Washington (AFP)

The longest economic expansion in US history came to an abrupt end in February. And the world's largest economy then entered a recession as a result of the Covid-19 pandemic, a committee making the news announced on Monday.

"The peak of monthly economic activity occurred in the US economy in February 2020," said the Economic Cycle Dating Committee of the National Bureau of Economic Research.

"This peak marks the end of the expansion that started in June 2009 and the start of a recession," he adds.

The growth will have lasted 128 months, or nearly 11 years.

Given the brutality of the economic shock, this independent body has even revised its definition.

Traditionally, a recession has meant a decline in gross domestic product (GDP) for at least two consecutive quarters.

But, the committee "concluded that the unprecedented magnitude of the decline in employment and production, and its extent throughout the economy, deserve to present this episode as a recession, even if it were to prove to be shorter than previous contractions. "

The pandemic, which spread to the United States earlier this year, has left almost 110,000 dead to date, according to official figures.

It brought the world's first economy to its knees.

In all the countries where the new coronavirus has struck, local authorities have taken more or less severe containment measures.

In the United States, containment measures were gradually put in place from mid-March before peaking in April.

Whole swathes of the economy, in particular transport, tourism, hotels and catering as well as the leisure sector were then shut down.

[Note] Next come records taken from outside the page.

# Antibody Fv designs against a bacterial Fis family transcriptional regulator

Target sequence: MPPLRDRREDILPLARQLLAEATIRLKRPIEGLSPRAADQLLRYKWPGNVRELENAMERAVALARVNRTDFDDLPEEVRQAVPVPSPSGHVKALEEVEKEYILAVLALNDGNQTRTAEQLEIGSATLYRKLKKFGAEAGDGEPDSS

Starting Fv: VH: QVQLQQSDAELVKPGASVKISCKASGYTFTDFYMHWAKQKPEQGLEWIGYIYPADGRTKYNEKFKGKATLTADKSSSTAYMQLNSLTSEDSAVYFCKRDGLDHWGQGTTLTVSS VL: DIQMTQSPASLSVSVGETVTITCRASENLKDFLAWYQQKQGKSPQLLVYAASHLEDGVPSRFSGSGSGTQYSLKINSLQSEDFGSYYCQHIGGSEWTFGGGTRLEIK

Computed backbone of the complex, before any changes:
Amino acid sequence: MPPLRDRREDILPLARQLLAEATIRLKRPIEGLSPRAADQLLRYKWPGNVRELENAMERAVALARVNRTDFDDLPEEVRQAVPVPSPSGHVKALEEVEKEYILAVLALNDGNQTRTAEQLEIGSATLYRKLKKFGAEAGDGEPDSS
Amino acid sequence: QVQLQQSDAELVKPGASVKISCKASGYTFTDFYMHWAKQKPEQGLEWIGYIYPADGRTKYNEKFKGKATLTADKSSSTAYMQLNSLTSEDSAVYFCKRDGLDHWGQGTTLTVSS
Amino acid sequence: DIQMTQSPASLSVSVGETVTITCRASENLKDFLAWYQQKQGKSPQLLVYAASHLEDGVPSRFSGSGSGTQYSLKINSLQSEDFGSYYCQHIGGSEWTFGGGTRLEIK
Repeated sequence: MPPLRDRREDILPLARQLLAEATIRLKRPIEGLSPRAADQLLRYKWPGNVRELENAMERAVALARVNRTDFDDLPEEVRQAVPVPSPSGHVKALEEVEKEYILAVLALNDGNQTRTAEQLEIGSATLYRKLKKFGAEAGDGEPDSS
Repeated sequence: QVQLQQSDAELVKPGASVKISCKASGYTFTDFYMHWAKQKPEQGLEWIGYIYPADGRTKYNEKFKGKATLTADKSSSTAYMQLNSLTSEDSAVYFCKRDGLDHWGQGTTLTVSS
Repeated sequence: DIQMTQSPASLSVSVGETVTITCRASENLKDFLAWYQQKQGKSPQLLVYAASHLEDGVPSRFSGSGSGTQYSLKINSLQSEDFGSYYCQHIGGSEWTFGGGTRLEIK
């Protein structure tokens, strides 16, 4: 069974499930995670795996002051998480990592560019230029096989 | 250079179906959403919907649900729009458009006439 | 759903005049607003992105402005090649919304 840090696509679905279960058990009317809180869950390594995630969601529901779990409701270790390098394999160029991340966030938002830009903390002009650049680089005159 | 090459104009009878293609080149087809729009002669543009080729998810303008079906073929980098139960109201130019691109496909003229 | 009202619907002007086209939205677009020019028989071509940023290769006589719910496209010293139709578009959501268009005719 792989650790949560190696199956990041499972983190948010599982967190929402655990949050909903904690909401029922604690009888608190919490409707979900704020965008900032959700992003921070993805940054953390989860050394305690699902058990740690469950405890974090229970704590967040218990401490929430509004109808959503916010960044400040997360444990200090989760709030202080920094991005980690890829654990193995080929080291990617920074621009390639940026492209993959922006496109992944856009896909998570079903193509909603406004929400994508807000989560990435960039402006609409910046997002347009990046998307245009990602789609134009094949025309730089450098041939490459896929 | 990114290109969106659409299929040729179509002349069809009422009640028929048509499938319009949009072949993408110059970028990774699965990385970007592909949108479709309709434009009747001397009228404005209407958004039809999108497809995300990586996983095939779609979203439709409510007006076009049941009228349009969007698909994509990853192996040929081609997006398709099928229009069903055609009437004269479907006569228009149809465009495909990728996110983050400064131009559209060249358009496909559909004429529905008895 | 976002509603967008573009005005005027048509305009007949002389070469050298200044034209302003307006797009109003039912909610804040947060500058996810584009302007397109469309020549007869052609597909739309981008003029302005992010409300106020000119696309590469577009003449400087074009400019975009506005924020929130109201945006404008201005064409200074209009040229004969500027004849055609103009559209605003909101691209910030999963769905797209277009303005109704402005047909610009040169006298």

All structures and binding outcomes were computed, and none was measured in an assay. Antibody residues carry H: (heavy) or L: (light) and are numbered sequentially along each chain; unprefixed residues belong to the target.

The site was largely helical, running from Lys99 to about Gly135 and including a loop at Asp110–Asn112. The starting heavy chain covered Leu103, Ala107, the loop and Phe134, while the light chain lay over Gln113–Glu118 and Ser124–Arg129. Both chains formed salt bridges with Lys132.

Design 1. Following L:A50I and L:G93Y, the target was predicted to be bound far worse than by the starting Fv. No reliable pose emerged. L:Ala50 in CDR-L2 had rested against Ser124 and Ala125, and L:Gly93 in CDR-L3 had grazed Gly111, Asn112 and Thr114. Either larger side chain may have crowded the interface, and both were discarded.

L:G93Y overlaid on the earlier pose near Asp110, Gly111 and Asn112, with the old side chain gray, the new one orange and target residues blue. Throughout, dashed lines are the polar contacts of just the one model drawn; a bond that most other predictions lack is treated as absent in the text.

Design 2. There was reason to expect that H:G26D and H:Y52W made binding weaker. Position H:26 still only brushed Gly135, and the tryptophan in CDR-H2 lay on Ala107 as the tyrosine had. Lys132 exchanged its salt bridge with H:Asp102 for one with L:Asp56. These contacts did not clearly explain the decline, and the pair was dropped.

In addition, part of manufacturing production was simply stopped.

As a direct result, in two and a half months, 43 million Americans have registered as unemployed.

In the first quarter alone, GDP fell by almost 5%. And economists predict that it will unscrew by around 20% in the second when the containment measures hit the majority of the population.

- Gradual recovery or strong rebound? -

However, the largest economy in the world showed some signs of recovery in May thanks to the partial reopening of part of the federated states.

The economy has also benefited from a vast state support plan which has granted 3,000 billion dollars in aid to businesses and individuals.

Thousands of billions of additional dollars have also been injected in the form of cash provided by the United States Central Bank.

Outsmarting forecasts, the unemployment rate fell to 13.3% in May, when the most pessimistic analysts saw it approaching 20%.

And 2.5 million jobs were created, against 8.5 million destroyed jobs expected.

For the White House, no doubt, this unexpected rebound is due to the revival of economic activity, which President Donald Trump has been demanding for long weeks, and which began in May in certain states.

The Trump administration is also convinced that the rebound at the end of the year will be particularly sustained.

In mid-May, Fed chairman Jerome Powell was much more cautious, arguing that more budget aid would likely be needed to support a recovery.

He then considered probable a peak at 20 or 25% of the unemployment rate, and a fall of 20 or 30% of the GDP in the second quarter.

The head of the Federal Reserve is eagerly awaited Wednesday when he will speak at the end of the meeting of the monetary committee.

The Fed's economic survey, published at the end of May, had highlighted "very uncertain" prospects.

The companies in the country questioned were then mostly "pessimistic about the potential rate of recovery".

On the household side, consumer confidence certainly improved slightly in May, according to the bi-monthly survey from the University of Michigan.

But for the time being, they have not yet accelerated their non-essential expenses, which are essential to restart the economy in the long term.

In the United States, consumption is the traditional engine of growth.